Wahlenberg had great difficulty in collaborating with other botanists. Considered odd and egocentric, he went his solitary way, isolated during his last twenty years from botany as well as from others. He never married. No student was allowed to enter the botanical garden, and in winter he forbade skating on the pond. Iron from the skates, he believed, would remain in the water when the pond thawed. His grazing cows would then ingest the iron with their water and thus, according to his homeopathic convictions, render the milk dangerous to drink.

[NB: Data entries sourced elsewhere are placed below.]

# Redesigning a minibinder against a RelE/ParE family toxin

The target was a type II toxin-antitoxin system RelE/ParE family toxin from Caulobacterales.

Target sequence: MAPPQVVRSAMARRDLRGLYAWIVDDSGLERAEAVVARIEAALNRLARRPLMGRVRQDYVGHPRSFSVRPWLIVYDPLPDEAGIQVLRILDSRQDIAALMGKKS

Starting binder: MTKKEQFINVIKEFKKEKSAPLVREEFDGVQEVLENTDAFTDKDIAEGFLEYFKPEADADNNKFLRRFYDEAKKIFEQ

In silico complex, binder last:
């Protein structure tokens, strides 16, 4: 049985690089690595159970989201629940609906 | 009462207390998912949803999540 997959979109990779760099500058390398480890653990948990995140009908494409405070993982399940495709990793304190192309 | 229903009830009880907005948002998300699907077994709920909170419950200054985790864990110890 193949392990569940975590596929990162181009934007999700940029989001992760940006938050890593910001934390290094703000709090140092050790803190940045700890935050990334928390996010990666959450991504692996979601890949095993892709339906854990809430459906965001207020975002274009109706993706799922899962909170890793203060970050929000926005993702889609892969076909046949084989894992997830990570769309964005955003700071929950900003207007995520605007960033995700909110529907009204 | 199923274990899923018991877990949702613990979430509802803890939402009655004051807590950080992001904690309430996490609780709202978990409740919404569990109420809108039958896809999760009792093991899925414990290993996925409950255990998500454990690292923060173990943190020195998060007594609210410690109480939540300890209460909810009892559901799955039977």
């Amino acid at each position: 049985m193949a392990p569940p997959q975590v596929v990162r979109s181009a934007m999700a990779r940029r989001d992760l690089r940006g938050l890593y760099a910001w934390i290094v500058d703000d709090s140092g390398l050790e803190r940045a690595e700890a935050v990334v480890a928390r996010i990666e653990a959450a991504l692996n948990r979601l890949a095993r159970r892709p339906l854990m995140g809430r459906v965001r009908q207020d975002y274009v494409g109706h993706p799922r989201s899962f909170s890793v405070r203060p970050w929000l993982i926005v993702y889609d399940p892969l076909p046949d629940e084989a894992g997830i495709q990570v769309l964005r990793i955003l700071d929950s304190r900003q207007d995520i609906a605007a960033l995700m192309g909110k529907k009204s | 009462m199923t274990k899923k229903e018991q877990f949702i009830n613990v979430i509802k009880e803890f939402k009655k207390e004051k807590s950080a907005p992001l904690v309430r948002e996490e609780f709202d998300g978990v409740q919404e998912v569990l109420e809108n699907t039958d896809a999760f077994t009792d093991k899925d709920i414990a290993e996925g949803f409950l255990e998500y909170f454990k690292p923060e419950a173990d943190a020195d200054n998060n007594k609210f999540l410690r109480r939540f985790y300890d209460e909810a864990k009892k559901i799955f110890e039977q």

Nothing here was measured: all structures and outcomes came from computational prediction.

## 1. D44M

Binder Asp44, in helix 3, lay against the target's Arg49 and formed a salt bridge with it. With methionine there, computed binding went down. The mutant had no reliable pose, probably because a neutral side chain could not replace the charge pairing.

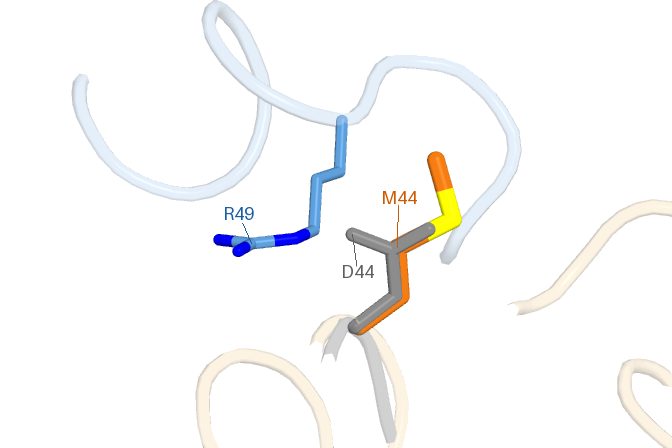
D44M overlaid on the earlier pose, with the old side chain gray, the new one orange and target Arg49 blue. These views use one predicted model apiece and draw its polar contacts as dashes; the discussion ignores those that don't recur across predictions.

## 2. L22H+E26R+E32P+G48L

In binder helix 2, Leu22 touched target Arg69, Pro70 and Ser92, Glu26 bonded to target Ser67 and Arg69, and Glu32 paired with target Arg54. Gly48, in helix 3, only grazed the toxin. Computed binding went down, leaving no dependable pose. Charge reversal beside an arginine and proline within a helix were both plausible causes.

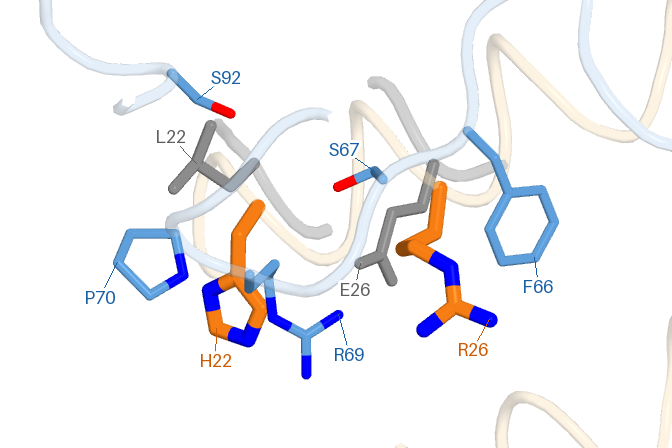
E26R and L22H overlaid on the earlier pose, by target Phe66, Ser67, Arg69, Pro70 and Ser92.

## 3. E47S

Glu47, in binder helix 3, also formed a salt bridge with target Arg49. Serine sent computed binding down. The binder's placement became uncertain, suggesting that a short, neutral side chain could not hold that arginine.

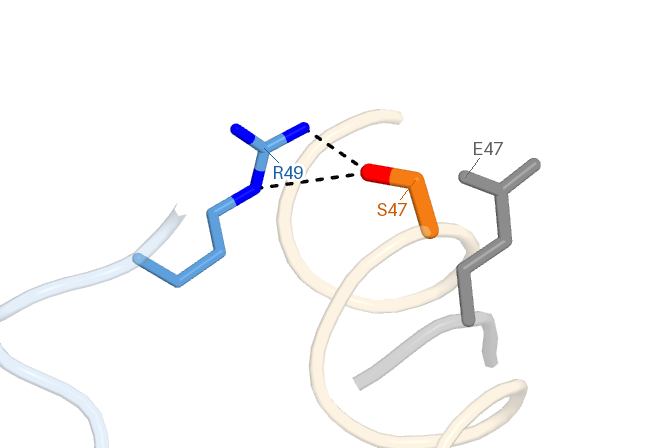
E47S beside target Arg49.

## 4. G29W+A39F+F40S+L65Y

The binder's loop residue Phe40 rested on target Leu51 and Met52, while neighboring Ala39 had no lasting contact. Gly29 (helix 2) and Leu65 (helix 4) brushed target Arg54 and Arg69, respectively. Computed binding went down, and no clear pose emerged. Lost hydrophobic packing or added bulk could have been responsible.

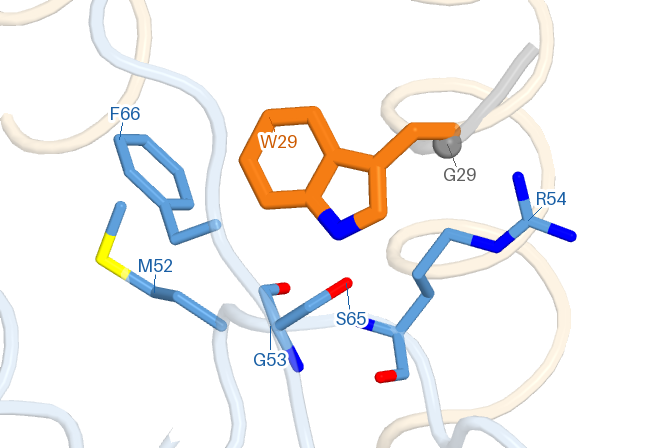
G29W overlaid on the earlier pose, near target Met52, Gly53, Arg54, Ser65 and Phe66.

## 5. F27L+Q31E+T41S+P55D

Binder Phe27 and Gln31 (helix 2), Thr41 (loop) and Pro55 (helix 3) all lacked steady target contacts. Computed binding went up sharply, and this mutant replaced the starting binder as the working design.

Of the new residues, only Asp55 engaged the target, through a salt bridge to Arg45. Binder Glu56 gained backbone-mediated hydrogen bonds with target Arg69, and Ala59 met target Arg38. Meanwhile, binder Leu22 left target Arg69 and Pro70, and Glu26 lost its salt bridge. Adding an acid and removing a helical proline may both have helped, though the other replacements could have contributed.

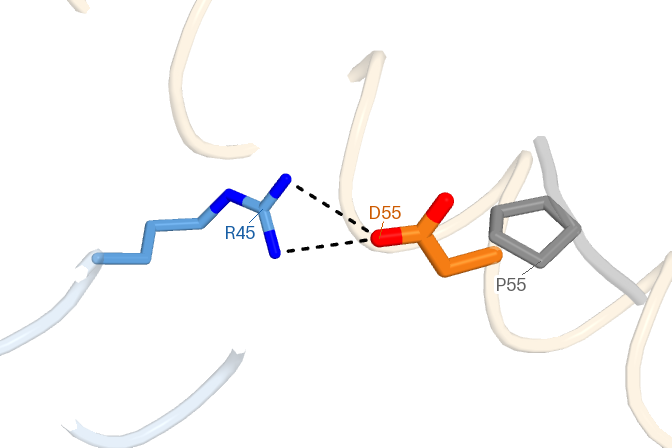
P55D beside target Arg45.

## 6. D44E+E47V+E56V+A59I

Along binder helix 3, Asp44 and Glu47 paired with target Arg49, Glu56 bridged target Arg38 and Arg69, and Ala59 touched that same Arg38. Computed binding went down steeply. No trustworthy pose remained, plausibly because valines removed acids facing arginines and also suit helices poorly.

I. Original Works. There is a complete list of Wahlenberg’s botanical works in T. O. B. N. Krok, Bibliotheca botanica suecana (Uppsala—Stockholm, 1925), 741–745. An MS on phytogeography is in S. Borgman, “Göran Wahlenbergs handskrift ‘Svensk växtgeografi,’” in Svensk botanisk tidskrift, 49 (1955), 337–347. Many letters and MSS are at the library of the University of Uppsala.
II. Secondary Literature. There is a bibliography by E. Wikström in Kungliga Svenska vetenskapsakademiens handlingar (1851), 431–505, with bibliography. See also H. Krook, “Den siste linnean,” in his Angår oss Linné? (Stockholm, 1971), 104–115; and “Den unge Göran Wahlenberg,” in Nationen och hembygden, 8 (1960), 188–211. Futher works are A. Engler, “Die Entwickelug der Pflanzengeographie in den letzten hundert Jahren und weitere Aufgaben derselben,” in Wissenschaftliche Beiträge zum Gedäachtniss der hundertjährigen Wiederkehr des Antritts von Alexander von Humboldt’s Reise nach Amerika (Berlin, 1899), 9–p10, 164; and S. Lindroth, in Kungliga Svenska Vetenskapsakademiens historia II (Stockholm, 1967), 424–429.